A large part of these reserves has been used to help modernise the People’s Liberation Army (PLA), transforming a once-outdated force into a modern military, remodelled on the U.S.’ armed force’s structure. Another part is used to heavily subsidise what the CCP considers strategic industries. China always underbid competitors for infrastructure projects anywhere in the world. Besides subsidies, bidders understand that they will have opportunities to claim contract variations anytime once a project has started. It’s standard practice in large scale engineering projects. Unless a client is willing to waste years on legal disputes, they tend to pay. These practices sooner or later drive competing trading partners’ industrial suppliers out of the global market. This mercenary approach is due to the central command structure of China’s economy, which still emphasises production at all costs at the expense of consumption.
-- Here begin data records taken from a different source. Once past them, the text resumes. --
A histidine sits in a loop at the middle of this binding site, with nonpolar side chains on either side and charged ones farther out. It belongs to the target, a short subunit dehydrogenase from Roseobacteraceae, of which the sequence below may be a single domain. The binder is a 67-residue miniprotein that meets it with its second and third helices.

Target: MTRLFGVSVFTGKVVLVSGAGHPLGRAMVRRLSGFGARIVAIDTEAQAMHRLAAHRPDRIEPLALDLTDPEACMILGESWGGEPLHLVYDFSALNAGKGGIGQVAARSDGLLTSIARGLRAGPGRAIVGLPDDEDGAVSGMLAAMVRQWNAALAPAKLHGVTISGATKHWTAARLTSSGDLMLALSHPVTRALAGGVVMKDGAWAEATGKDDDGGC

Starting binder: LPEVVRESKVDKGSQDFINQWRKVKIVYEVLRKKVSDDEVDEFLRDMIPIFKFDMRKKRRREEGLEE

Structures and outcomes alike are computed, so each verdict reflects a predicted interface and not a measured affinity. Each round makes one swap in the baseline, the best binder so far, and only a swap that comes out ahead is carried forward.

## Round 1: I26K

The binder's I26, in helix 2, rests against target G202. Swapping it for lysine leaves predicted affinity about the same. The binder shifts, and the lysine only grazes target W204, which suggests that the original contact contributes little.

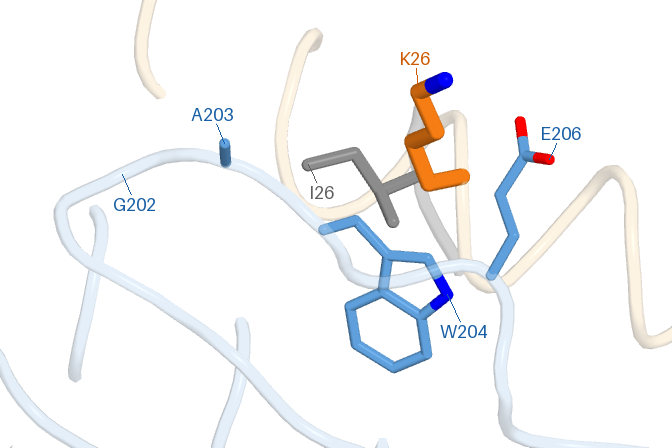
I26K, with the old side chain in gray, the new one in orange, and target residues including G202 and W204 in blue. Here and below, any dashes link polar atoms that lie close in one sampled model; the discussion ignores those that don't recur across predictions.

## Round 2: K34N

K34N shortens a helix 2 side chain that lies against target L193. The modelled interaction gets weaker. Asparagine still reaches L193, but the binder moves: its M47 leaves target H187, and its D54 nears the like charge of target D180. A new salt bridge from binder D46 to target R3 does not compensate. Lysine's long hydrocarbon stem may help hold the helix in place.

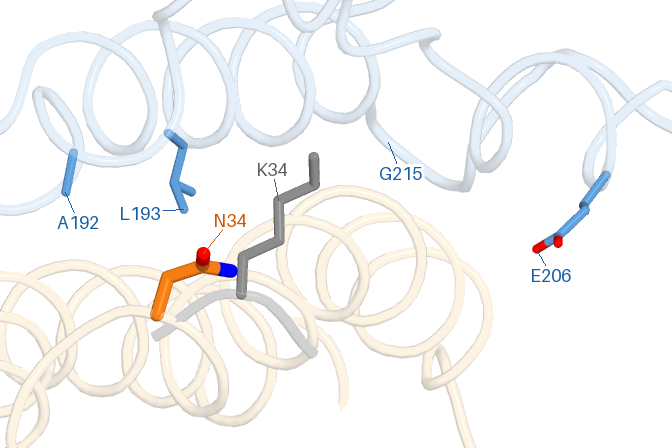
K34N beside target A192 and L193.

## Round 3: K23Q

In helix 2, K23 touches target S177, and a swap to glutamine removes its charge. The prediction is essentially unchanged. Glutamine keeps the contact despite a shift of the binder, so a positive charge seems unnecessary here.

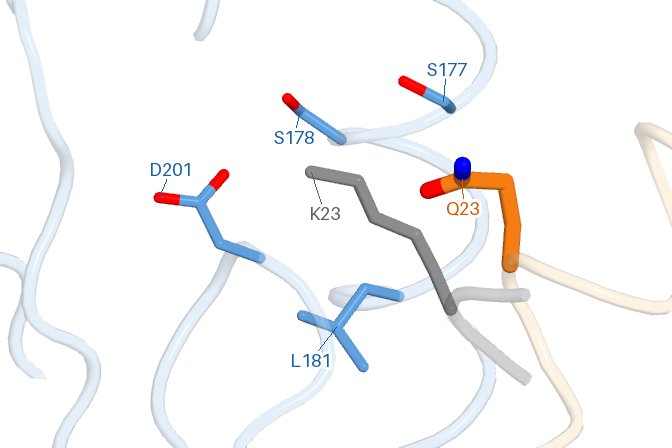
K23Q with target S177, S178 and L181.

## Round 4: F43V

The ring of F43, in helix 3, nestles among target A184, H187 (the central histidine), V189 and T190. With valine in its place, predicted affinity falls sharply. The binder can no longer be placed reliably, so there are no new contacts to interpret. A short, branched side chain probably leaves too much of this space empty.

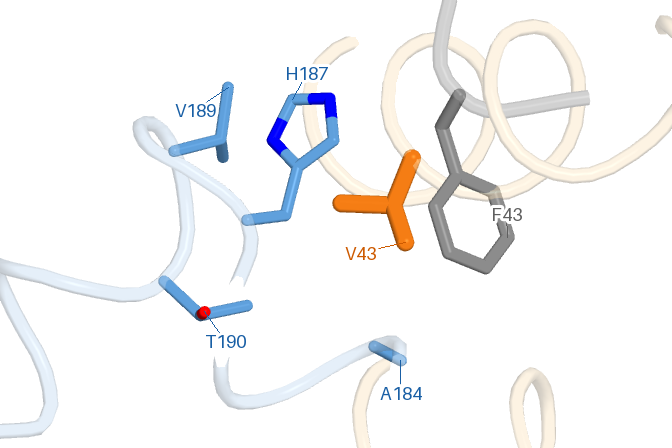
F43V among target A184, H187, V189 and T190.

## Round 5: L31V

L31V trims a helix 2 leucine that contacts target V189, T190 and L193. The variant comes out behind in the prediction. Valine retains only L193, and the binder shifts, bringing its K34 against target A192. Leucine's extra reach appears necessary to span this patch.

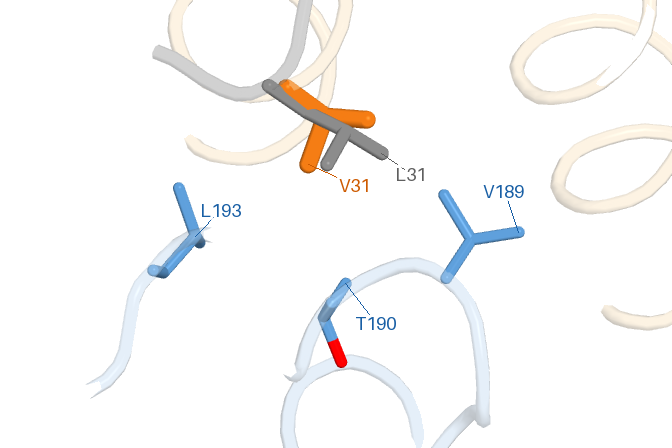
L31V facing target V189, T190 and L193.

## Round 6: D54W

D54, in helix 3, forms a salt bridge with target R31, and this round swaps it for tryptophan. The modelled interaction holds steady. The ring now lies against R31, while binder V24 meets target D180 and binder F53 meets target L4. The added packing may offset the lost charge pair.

And Chinese companies tend to succeed with underbids by including under-counter money for their clients, something Western companies don’t dare to do.
There is no reason for China’s production growth to continue to dominate its own economy despite evidence of demand collapse. This obsession with supply side growth to maintain domestic employment is having the perverse effect of cutting back on workers’ earnings since excess supplies could no longer find new markets offshore. Heavy price discounting has been hurting China’s automakers. Thus, there should be low tolerance for trade deficits when it comes to trade with China. Arguing about free trade with regards the U.S.-China contest, along the vein of the old Bretton Woods system and institutions, completely misses the point. That world is gone, not because it is undesirable but because it’s been too corrupted.
China’s excess production capacity looking for a home will keep putting pressure on the CCP government to pump subsidies into its export sector including EV. Western markets will be pressed to put up even higher barriers against Chinese goods. The E.U.’s declaration of anti-dumping tariffs against Chinese EVs will need to be jacked up again due to price cuts in China. While waiting for foreign markets to decide on tariffs, Beijing has continued to order EVs to help sustain employment, which has led to dumping of brand-new EVs in car graveyards around the country or at sea during transit to blocked-off export markets.